THE TASK: Reproduce precisely the lines of the material below from the line containing "## 1. Position 103 in CDR3" up to and including its last line. Pictures must not be copied.

[Opening INFORMATION SUPPLIED section]

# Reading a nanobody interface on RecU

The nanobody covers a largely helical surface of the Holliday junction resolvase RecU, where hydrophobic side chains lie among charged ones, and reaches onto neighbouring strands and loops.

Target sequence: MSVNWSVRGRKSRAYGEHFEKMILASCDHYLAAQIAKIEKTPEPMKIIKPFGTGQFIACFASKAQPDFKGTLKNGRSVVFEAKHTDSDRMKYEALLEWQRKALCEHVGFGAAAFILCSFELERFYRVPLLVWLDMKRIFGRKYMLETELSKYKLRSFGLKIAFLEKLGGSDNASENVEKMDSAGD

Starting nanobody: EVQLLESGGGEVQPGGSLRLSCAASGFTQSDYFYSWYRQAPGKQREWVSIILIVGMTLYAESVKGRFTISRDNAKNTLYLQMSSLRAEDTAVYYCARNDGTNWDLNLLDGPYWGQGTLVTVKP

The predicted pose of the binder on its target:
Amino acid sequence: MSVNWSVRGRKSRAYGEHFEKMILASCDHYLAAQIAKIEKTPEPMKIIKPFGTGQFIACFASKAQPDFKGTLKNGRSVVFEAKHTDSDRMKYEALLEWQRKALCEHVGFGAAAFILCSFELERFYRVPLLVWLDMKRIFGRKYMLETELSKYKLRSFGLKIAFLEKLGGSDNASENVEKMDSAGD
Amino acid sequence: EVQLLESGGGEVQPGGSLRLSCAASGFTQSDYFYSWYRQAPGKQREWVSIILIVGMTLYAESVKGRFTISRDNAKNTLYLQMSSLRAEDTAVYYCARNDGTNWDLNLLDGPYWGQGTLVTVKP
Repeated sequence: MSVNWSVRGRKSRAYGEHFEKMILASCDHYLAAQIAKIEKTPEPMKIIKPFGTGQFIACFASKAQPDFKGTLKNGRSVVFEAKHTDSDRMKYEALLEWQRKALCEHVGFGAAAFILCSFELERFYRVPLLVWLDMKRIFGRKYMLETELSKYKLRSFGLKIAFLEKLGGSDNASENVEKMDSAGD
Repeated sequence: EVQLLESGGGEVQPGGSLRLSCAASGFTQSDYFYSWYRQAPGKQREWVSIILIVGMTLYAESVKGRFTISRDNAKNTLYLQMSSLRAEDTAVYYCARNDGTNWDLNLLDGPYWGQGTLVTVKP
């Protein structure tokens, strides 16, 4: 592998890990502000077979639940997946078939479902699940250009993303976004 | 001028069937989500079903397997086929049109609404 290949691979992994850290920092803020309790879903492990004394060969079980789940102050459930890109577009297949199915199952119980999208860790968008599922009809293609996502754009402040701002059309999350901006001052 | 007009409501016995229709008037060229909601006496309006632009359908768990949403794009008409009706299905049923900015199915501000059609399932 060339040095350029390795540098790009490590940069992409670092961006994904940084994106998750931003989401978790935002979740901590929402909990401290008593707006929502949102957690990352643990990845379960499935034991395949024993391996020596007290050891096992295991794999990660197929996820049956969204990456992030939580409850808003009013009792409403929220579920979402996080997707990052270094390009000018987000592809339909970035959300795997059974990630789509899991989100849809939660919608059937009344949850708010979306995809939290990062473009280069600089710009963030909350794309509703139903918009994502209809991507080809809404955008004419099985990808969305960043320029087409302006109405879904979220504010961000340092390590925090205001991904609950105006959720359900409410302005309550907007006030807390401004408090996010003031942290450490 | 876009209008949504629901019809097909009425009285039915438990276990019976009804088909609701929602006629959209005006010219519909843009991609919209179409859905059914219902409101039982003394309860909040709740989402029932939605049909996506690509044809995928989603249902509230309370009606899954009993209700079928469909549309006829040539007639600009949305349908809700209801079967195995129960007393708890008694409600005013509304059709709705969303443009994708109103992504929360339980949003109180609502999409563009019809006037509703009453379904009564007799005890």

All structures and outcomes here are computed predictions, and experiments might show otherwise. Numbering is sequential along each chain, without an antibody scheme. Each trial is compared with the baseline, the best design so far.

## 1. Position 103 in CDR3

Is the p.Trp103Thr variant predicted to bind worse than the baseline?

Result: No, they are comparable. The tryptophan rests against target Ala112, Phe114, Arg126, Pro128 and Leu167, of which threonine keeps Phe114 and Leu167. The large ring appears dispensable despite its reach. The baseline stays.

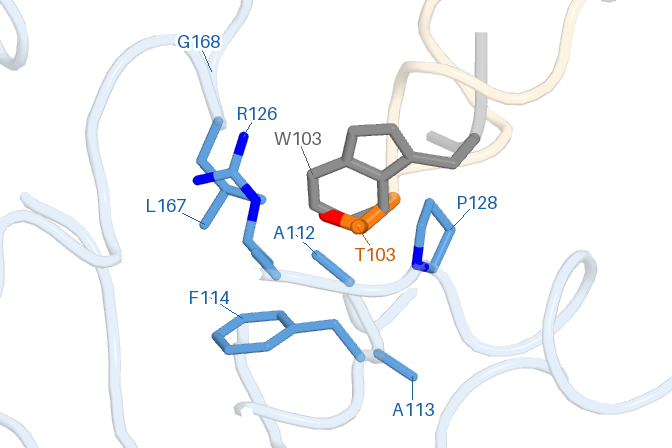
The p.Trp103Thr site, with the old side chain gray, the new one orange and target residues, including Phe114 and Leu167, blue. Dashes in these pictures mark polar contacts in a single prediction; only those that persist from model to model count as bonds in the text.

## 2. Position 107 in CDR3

[Closing INFORMATION SUPPLIED section]

TASK RESULT:
## 1. Position 103 in CDR3

Is the p.Trp103Thr variant predicted to bind worse than the baseline?

Result: No, they are comparable. The tryptophan rests against target Ala112, Phe114, Arg126, Pro128 and Leu167, of which threonine keeps Phe114 and Leu167. The large ring appears dispensable despite its reach. The baseline stays.

The p.Trp103Thr site, with the old side chain gray, the new one orange and target residues, including Phe114 and Leu167, blue. Dashes in these pictures mark polar contacts in a single prediction; only those that persist from model to model count as bonds in the text.

## 2. Position 107 in CDR3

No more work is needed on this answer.